What Trueplay cannot combat is the Sonos Beam’s Achilles heel: it’s lack of support for DTS:HD. All you get is PCM stereo, Dolby Digital and Dolby Digital 5.1. That’s it. And, yes, this can have a negative effect because the soundbar will have to convert from DTS to another format and often something is lost in the conversion process.

While watching Star Wars: The Force Awakens and Captain America: Civil War, I found I had to punch up the dialogue enhancement control to hear any of the conversations without cranking the volume all the way up.

If this doesn’t work, there are adjustable bass and treble controls but I’d rather have support for all the prevalent standards and not have to tweak levels by hand.

With the right audio content, though, the Sonos Beam does sound good. It delivers movie soundtracks with a surprising amount of forcefulness and scale considering how small the speaker is and there’s plenty of detail on show, too.
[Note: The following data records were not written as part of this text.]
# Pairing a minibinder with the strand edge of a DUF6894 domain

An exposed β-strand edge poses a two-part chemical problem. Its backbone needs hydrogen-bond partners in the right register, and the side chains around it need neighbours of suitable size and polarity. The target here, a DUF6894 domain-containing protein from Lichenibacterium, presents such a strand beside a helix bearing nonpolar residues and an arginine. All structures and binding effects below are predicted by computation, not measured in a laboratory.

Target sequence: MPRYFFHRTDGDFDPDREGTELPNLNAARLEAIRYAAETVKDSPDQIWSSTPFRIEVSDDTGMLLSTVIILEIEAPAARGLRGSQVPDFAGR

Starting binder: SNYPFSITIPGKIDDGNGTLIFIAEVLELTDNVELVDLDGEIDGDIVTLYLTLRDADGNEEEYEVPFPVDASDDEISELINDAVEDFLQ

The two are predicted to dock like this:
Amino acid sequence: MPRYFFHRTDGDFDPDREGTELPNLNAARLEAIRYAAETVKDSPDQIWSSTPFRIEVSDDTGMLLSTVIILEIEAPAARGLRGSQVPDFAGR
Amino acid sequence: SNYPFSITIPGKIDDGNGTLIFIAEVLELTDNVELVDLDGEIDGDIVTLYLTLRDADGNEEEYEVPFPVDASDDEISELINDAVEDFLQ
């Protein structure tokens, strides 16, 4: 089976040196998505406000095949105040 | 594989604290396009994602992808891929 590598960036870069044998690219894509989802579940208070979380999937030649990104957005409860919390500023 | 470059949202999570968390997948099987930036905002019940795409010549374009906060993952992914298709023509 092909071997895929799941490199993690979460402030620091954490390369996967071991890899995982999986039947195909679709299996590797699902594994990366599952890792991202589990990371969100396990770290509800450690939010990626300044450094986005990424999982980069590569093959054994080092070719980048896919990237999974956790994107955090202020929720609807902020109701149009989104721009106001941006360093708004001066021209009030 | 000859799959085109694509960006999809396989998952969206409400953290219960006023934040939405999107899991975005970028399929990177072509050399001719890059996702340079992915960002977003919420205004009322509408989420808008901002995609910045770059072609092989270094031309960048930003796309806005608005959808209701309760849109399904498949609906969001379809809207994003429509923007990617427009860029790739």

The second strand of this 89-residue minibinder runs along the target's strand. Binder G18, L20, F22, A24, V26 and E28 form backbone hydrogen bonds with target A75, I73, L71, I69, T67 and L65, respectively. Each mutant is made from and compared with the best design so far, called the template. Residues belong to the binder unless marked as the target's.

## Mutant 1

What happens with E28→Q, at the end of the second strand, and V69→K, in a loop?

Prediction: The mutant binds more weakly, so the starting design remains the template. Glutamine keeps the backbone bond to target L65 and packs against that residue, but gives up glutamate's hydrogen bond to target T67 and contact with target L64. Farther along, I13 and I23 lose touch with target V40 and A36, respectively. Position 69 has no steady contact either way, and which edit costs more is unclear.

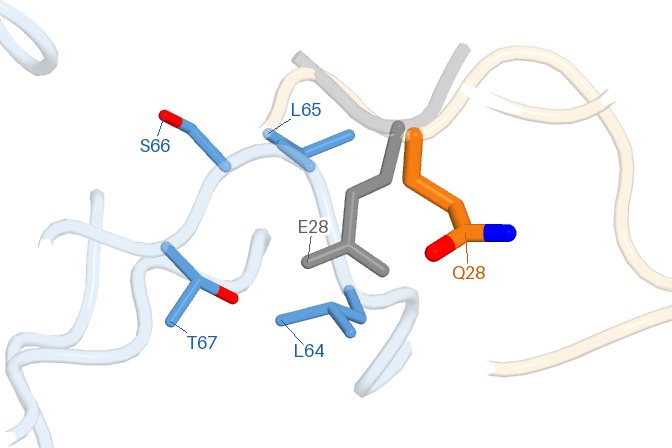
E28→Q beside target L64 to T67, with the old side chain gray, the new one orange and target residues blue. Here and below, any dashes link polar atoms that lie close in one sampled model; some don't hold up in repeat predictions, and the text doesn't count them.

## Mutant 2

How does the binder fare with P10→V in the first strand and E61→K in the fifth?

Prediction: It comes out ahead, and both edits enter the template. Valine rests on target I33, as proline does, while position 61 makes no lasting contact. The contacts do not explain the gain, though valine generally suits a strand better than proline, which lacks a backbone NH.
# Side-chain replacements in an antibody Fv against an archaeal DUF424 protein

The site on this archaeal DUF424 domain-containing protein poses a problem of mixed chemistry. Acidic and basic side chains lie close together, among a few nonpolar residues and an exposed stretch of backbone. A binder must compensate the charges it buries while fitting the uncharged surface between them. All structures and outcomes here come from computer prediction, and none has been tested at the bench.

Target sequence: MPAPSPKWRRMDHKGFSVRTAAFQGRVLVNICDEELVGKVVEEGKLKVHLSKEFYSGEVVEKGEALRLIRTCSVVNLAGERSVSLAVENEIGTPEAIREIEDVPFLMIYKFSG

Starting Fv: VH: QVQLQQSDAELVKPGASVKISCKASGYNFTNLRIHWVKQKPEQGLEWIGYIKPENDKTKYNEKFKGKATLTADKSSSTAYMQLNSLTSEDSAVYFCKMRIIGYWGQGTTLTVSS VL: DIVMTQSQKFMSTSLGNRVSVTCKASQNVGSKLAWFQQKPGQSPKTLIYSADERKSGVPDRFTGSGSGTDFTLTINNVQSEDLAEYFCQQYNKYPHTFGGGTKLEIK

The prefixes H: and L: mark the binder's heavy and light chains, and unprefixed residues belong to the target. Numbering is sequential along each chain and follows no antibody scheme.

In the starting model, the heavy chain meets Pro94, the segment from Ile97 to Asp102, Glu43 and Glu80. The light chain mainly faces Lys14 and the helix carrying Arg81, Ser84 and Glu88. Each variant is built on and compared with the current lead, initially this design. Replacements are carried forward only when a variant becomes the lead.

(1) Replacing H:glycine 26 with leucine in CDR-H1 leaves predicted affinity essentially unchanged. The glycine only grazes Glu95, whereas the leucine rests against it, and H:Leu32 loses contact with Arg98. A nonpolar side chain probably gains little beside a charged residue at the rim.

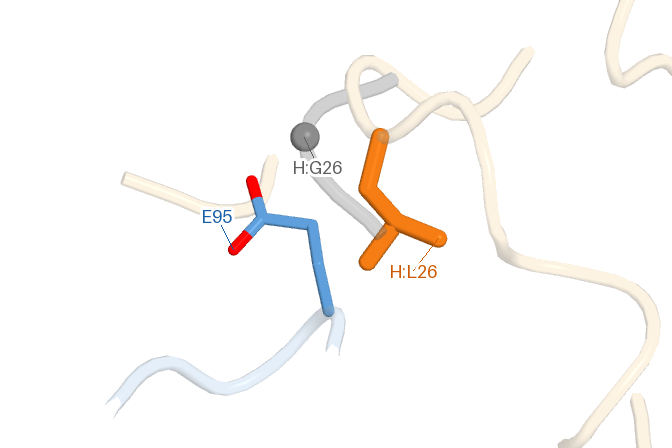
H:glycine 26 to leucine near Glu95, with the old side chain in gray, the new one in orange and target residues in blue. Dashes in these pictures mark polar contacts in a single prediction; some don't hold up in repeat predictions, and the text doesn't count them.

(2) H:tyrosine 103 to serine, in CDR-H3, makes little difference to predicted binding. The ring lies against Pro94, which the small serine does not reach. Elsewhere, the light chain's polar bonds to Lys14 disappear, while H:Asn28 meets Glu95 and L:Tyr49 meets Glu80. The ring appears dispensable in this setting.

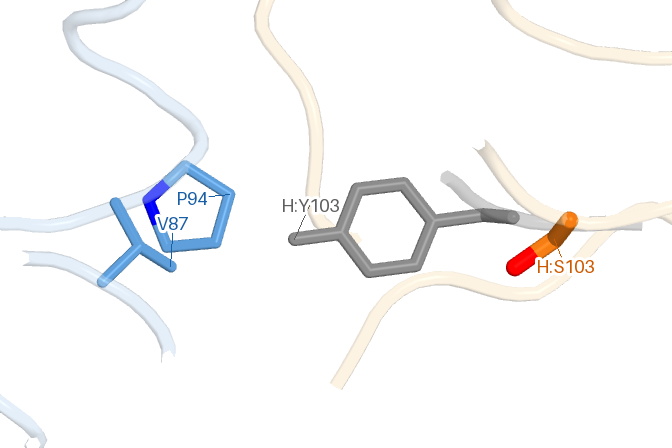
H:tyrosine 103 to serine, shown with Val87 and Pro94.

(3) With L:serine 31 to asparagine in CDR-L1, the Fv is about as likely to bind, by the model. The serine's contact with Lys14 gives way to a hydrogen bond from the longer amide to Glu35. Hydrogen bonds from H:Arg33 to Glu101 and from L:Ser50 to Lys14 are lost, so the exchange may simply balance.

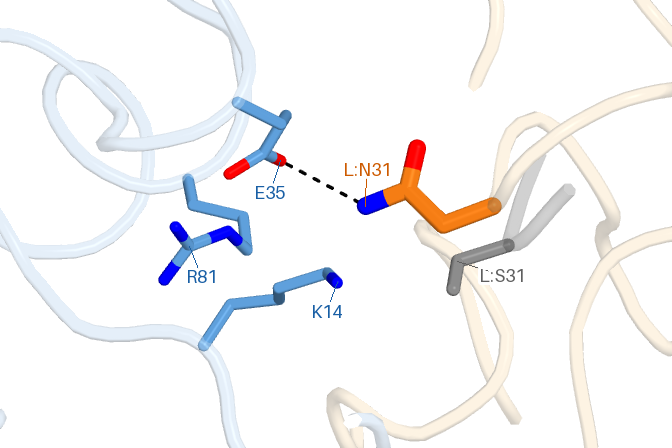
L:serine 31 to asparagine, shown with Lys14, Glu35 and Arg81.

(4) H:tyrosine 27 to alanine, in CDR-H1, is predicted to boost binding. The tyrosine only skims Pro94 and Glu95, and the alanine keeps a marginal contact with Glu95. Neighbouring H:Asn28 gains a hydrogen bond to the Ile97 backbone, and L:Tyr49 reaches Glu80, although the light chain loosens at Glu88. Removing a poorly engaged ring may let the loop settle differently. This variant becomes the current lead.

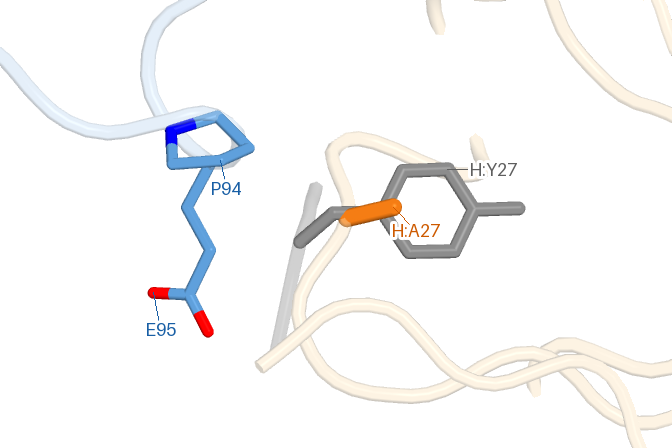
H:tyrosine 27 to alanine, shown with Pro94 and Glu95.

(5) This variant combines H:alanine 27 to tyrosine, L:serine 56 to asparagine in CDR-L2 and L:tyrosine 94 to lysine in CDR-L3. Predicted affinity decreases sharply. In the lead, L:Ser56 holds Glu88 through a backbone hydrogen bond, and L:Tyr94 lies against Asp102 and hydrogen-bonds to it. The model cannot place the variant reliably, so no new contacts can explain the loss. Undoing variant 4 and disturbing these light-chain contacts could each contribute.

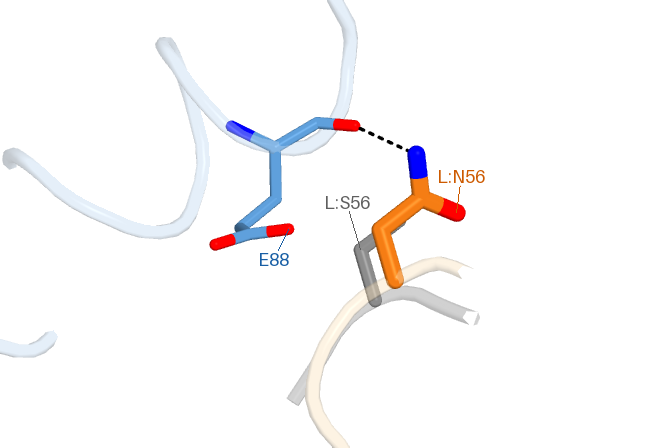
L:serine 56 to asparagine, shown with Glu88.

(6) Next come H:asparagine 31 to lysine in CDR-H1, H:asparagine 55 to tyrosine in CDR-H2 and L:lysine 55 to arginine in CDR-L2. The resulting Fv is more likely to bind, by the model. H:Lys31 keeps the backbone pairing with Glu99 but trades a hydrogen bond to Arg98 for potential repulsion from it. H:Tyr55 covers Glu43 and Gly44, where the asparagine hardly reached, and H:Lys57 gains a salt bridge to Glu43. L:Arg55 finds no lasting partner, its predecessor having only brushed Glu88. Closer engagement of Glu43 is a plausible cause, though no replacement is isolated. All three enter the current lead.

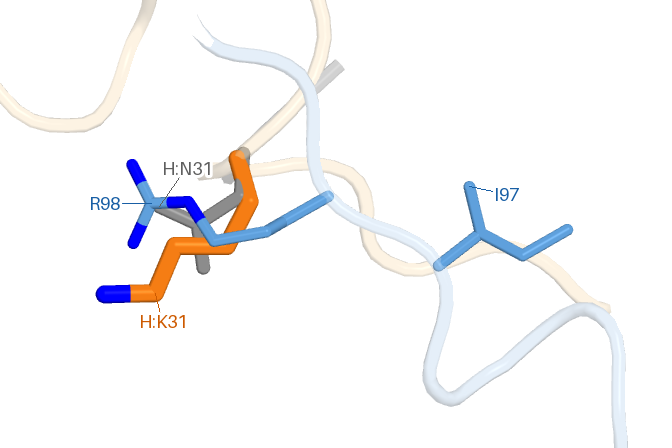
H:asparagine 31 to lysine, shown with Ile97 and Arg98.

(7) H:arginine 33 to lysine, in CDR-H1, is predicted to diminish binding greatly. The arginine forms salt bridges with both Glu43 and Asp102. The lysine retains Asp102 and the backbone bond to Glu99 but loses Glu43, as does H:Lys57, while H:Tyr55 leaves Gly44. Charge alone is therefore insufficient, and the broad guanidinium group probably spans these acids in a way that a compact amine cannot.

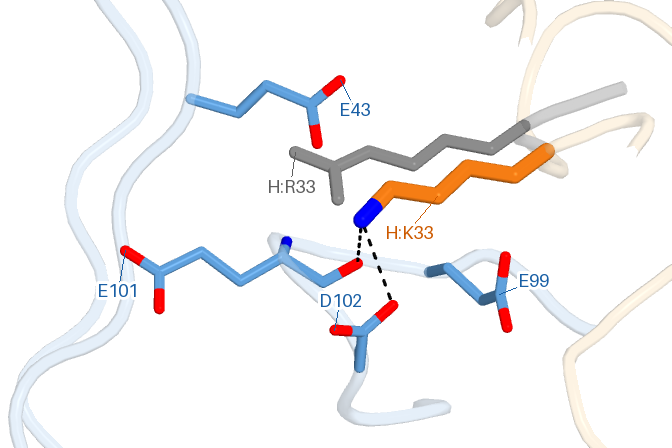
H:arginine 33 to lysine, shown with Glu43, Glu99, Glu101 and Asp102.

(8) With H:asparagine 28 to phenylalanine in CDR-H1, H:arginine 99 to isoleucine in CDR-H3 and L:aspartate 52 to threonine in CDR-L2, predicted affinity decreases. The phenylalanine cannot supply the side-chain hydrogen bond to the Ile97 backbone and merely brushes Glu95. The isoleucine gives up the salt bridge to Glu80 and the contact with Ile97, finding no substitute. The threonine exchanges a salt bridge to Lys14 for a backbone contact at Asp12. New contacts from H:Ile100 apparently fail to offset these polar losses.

Its key weakness is that the bass isn’t quite as tight as I’d like it to be and a little on the uncontrolled side but aside from this it’s a fine TV speaker and will fill all but the largest rooms with detailed, musical audio.

Sonos Beam review: Verdict

This is a tricky verdict to write because the Sonos Beam is such a different type of soundbar from your run of the mill TV speaker. On the one hand, it’s limited. It has only one input, there’s no remote control and it has no support for DTS:HD. On the other, it sounds great, it’s compact and discrete, it’s extendable into a full 5.1 setup and the app, tuning software and Alexa voice control all work brilliantly.

In the end, whether the Sonos Beam is the right sound bar for you will depend on your current AV setup. If you already have everything going through your TV and you’re looking for something smarter than average, it’s a great choice. For anyone else, just choose a normal soundbar. Something like the Samsung HW-MS650, perhaps.